=== What you should do ===
Where a line below includes the word "residues", copy that line.

[Items listed in a dataset]

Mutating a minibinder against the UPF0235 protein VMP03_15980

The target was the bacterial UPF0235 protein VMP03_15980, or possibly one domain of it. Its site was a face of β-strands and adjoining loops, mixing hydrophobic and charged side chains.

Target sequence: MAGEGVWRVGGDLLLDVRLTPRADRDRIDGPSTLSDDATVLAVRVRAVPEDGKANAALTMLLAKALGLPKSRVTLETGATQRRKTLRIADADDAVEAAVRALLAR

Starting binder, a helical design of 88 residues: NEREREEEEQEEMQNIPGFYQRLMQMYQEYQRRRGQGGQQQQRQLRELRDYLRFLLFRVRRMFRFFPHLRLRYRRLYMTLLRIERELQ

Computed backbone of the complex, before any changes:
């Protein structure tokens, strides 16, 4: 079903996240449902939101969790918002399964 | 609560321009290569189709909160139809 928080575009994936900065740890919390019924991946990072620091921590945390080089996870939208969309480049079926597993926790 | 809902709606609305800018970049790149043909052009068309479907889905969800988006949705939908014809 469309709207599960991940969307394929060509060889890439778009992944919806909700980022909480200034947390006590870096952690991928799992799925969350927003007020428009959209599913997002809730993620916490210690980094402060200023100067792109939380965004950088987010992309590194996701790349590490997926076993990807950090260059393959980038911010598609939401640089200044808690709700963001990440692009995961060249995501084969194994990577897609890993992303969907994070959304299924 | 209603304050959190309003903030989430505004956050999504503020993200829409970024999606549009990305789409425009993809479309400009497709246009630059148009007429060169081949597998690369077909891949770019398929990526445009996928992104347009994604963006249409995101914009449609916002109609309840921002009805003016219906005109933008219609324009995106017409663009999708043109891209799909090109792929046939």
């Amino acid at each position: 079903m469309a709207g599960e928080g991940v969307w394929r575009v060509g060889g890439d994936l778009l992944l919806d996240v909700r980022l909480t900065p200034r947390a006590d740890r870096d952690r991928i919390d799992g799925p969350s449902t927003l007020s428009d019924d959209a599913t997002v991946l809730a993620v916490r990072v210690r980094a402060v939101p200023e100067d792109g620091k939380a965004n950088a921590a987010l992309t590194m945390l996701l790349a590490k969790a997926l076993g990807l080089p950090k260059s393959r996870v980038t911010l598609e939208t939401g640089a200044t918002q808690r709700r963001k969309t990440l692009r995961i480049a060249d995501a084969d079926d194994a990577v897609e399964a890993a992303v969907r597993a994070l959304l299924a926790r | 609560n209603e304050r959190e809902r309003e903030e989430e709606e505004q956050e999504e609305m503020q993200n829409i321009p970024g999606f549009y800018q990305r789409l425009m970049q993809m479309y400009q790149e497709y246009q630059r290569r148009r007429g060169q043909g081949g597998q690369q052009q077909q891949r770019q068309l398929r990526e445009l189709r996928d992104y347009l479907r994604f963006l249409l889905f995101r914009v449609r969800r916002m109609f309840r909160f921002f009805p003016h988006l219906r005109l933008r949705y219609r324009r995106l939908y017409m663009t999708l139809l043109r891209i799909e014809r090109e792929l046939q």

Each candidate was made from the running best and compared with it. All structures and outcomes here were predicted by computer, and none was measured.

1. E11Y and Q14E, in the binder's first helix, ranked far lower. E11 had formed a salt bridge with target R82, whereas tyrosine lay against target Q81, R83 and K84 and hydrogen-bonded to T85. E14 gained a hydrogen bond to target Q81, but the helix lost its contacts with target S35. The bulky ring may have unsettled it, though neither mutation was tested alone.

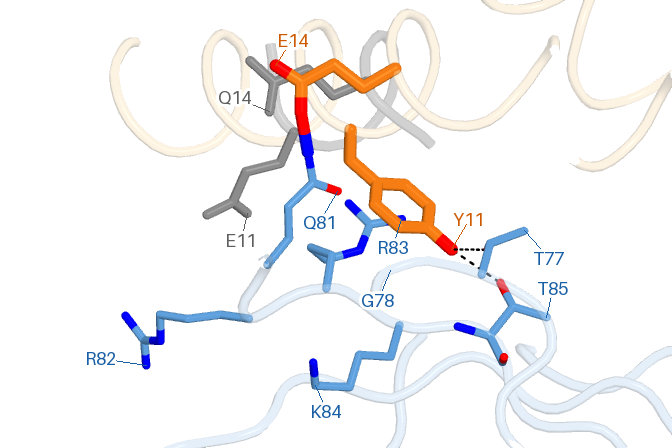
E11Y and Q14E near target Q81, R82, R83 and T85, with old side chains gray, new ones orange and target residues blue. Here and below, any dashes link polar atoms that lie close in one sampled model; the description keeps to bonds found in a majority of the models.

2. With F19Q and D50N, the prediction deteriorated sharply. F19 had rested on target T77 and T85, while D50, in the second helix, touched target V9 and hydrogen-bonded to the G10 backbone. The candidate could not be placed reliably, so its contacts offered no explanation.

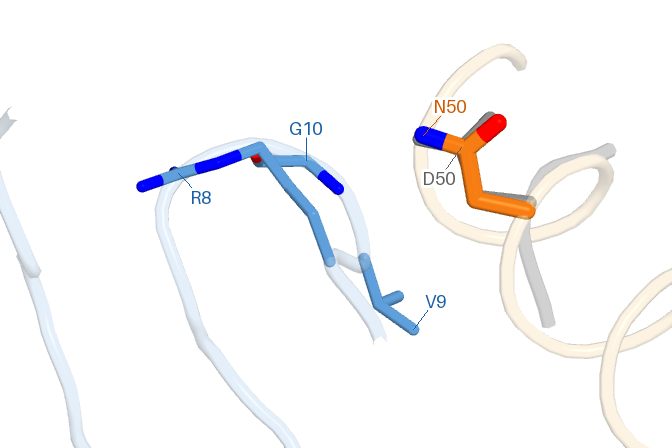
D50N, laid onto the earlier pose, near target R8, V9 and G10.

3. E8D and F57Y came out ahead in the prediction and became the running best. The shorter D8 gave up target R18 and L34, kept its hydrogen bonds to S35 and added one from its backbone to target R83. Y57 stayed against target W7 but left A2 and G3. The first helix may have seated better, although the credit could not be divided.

=== Answer area ===
Starting binder, a helical design of 88 residues: NEREREEEEQEEMQNIPGFYQRLMQMYQEYQRRRGQGGQQQQRQLRELRDYLRFLLFRVRRMFRFFPHLRLRYRRLYMTLLRIERELQ
E11Y and Q14E near target Q81, R82, R83 and T85, with old side chains gray, new ones orange and target residues blue. Here and below, any dashes link polar atoms that lie close in one sampled model; the description keeps to bonds found in a majority of the models.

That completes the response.